16.7.13

Menos, mamãe, menos!


Chiara tem o hábito de me dizer, com um sorriso de orelha a orelha e de um jeitinho tão fofo que dá vontade de morder, bem assim:

- Mamãe, você é 'legal pá calamba'!!

Dia desses, a bichinha chega em mim:

- Mamãe, você é legal.

Joguei verde, tentando colher maduro:

- Eu sou legal 'pá calamba', filha?

E a pequena, com um olhar displicente e sem a menor piedade:

- Ah mamãe!
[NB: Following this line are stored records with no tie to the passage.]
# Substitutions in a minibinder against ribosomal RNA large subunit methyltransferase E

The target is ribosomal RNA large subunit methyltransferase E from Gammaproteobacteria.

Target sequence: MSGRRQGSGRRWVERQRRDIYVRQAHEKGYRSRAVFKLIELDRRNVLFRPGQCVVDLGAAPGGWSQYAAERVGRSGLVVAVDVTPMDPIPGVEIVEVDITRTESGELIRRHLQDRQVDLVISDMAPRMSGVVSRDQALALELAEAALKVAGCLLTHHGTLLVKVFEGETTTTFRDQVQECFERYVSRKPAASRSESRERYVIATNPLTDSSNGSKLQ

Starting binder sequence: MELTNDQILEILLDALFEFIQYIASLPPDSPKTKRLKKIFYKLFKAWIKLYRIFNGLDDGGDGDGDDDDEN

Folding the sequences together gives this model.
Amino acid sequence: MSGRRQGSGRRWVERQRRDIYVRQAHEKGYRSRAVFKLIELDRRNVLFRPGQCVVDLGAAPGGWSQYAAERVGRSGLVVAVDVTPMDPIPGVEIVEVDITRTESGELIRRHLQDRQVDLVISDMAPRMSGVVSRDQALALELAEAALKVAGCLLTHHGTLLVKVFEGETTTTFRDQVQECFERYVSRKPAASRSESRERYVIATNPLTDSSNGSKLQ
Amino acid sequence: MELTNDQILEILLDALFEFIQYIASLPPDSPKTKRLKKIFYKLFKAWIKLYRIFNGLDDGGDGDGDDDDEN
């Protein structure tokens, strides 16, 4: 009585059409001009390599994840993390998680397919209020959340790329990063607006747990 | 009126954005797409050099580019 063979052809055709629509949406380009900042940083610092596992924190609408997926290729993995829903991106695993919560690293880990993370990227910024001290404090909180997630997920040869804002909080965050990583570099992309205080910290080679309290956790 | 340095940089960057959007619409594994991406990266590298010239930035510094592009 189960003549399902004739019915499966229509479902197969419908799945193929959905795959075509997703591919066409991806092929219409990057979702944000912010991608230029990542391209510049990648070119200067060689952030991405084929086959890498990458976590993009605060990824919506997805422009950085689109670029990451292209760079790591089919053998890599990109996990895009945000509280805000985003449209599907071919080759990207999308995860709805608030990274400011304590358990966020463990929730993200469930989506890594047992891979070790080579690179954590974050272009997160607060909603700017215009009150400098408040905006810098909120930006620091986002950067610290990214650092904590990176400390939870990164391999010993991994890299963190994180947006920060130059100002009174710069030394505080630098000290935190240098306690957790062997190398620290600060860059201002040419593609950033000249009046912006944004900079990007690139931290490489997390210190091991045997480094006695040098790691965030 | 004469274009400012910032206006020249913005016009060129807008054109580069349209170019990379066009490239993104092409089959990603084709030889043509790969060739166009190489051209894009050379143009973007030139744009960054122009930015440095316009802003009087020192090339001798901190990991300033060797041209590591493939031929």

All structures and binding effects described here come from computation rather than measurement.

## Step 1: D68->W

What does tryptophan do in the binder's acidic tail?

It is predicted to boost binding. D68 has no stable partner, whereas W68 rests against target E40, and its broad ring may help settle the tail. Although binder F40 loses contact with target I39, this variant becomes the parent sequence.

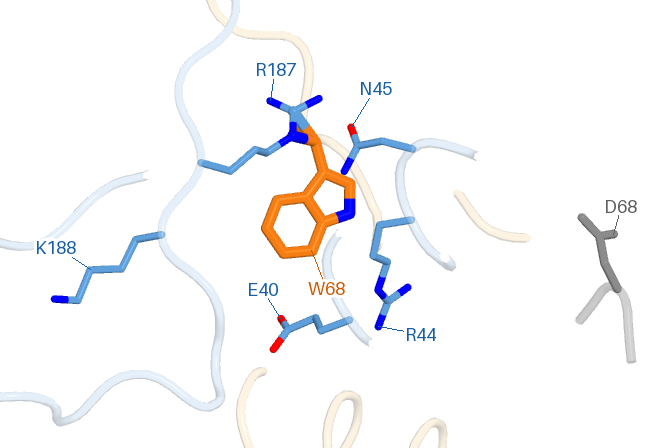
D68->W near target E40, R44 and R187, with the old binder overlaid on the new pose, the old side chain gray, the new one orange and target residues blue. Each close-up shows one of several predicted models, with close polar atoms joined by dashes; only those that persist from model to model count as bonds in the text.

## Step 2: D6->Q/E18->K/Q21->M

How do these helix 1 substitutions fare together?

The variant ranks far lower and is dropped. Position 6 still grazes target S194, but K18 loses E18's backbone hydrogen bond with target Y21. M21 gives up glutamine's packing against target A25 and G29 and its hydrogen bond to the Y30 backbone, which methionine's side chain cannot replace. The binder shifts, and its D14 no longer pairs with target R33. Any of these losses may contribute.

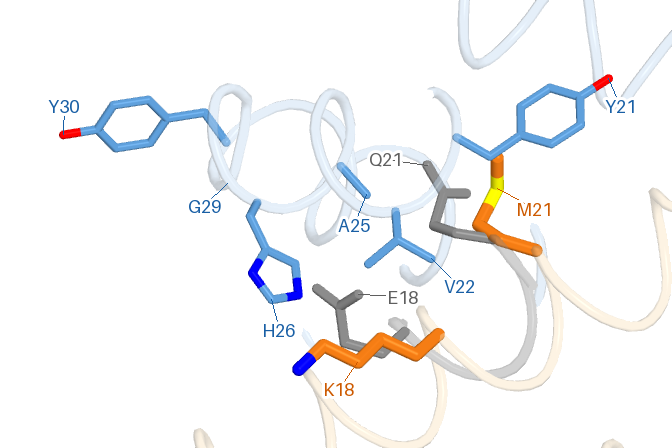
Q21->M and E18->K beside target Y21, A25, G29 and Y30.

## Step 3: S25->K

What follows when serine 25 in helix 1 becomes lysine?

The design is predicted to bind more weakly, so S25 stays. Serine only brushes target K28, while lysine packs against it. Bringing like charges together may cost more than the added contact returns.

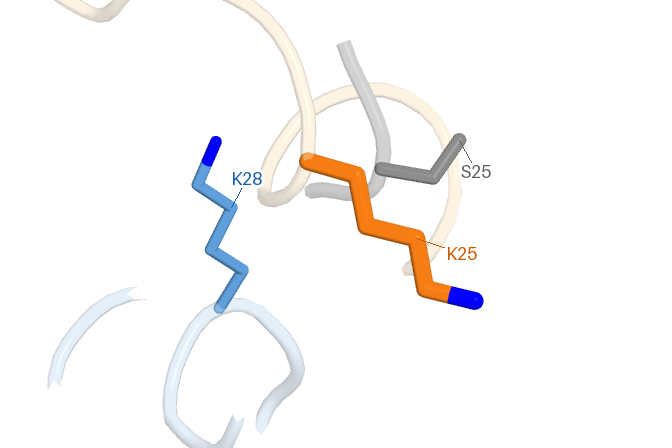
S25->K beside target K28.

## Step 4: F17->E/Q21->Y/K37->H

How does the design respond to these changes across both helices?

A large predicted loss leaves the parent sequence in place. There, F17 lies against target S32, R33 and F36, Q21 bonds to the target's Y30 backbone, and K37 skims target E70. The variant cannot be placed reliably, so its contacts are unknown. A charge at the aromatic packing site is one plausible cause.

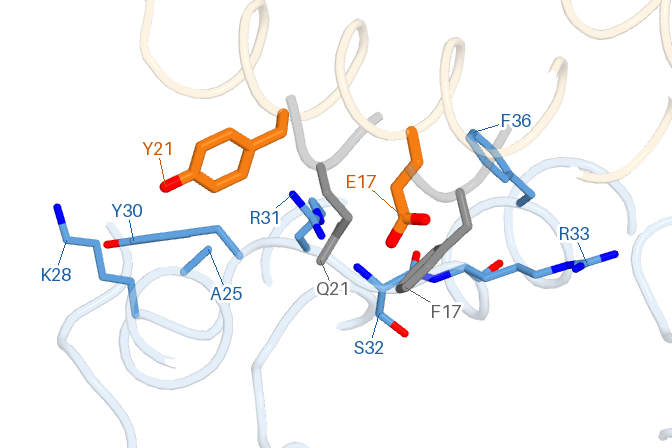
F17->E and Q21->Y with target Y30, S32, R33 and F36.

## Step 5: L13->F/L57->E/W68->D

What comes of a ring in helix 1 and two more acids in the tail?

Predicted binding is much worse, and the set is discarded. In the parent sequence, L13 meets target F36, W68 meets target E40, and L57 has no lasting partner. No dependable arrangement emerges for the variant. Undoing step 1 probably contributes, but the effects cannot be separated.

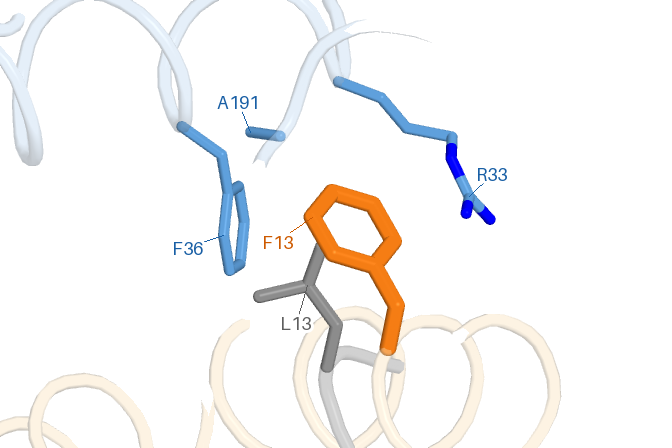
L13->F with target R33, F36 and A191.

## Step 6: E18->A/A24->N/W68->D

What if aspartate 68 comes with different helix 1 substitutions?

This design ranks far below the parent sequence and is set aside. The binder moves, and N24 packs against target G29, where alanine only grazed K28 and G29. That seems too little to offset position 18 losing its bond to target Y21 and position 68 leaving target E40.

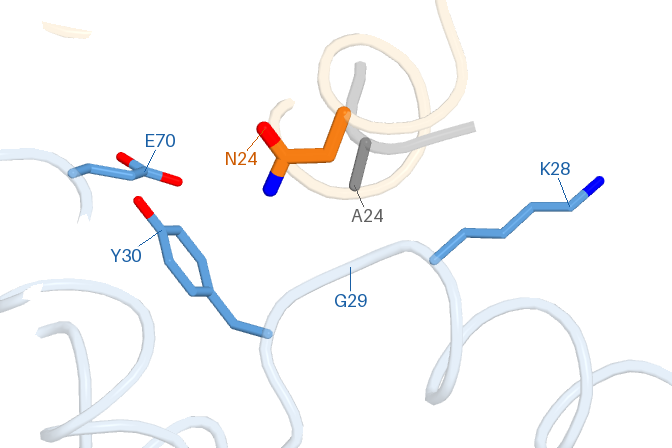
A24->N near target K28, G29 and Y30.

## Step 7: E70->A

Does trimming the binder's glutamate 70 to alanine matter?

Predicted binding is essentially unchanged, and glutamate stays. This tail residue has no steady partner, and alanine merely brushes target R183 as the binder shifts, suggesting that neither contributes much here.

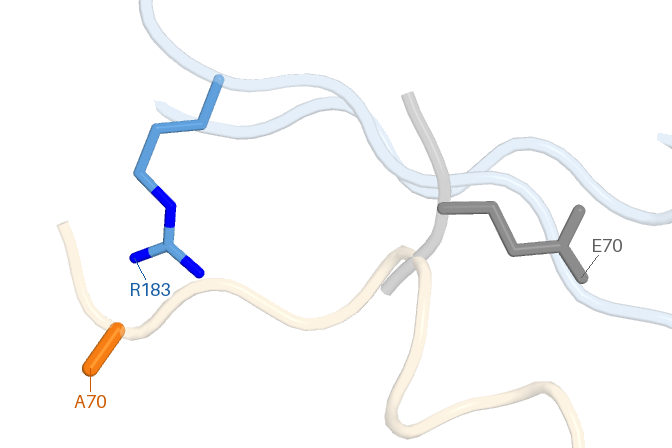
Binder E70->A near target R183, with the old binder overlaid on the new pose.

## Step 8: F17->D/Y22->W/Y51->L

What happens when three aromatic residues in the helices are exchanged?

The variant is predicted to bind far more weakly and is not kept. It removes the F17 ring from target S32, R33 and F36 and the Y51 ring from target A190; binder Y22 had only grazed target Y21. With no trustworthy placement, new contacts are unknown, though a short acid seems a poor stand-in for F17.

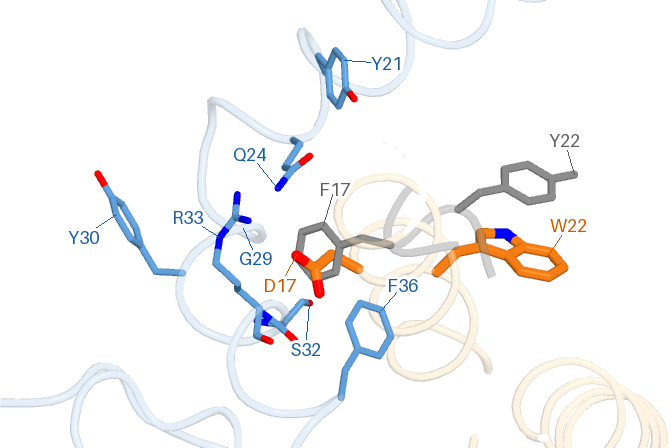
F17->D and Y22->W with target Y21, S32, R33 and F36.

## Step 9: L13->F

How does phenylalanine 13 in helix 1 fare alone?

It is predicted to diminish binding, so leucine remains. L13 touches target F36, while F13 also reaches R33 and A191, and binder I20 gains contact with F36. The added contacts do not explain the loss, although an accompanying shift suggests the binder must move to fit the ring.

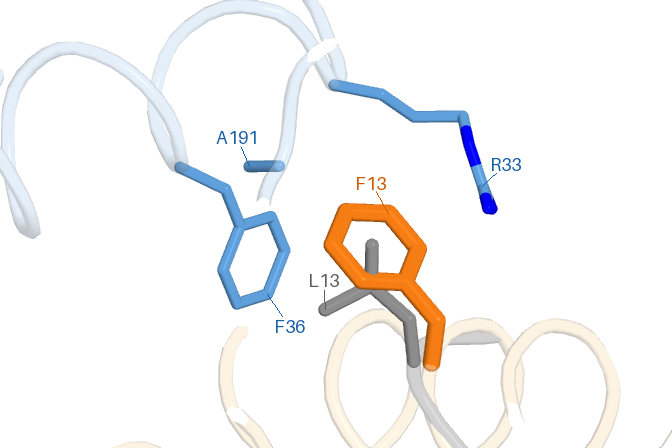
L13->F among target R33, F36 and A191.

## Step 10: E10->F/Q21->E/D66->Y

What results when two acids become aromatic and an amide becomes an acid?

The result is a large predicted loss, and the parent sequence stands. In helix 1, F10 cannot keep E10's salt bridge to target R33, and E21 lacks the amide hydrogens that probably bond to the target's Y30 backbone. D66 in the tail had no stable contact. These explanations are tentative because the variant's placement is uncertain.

Também não exagera, vai...

=/

15.7.13

Gato por lebre


Estrela, confundindo alhos com bugalhos ao ver a irmã com um broche pendurado na blusa:

- Olha, olha, a Kiki tá com um brechó!!!

=D

10.7.13

Gente 'diferenciada'


Ana Luz, trazendo a velha e boa luta de classes para a brincadeira com as irmãs:

- Então, você andava de carro, e eu não tinha dinheiro e eu andava só a pé...

E finaliza, em tom desgostoso:

- Eu era uma excluída!

=/

9.7.13

Quem sai aos seus


Chiara, ao vestir-se depois do banho em um destes dias horrivelmente gelados com os quais o inverno paulistano tem nos presenteado:

- Mamãe, por que todo dia agora a gente fica assim com muito frio e tem que botar tanta roupa que a gente nem consegue ser feliz?

Pois é, a maçã não cai mesmo longe da árvore.

:-/

3.7.13

Estrela e o primeiro livro


E no rastro da irmã, lá se foi Estrela, aventurar-se também  na primeira leitura 'de verdade' da vidinha dela.

E como ela é ela e nenhuma outra, tipo ponto fora da curva (que outra criança pede, aos pulinhos, salada de alcachofra, macarrão com rúcula e sorvete de macadâmia??), a escolha foi, digamos, excêntrica: "A diaba e sua filha", um conto singular da autora francesa de origem senegalesa Marie NDiaye.

Leu de uma sentada, concentrada e querendo saber das palavras mais incomuns aqui e ali. Depois resumiu a história com displicência, como quem já está com a cabeça em outro lugar. Bem do jeitinho dela.

Vai minha menina moleca, segue adiante que o tempo não para.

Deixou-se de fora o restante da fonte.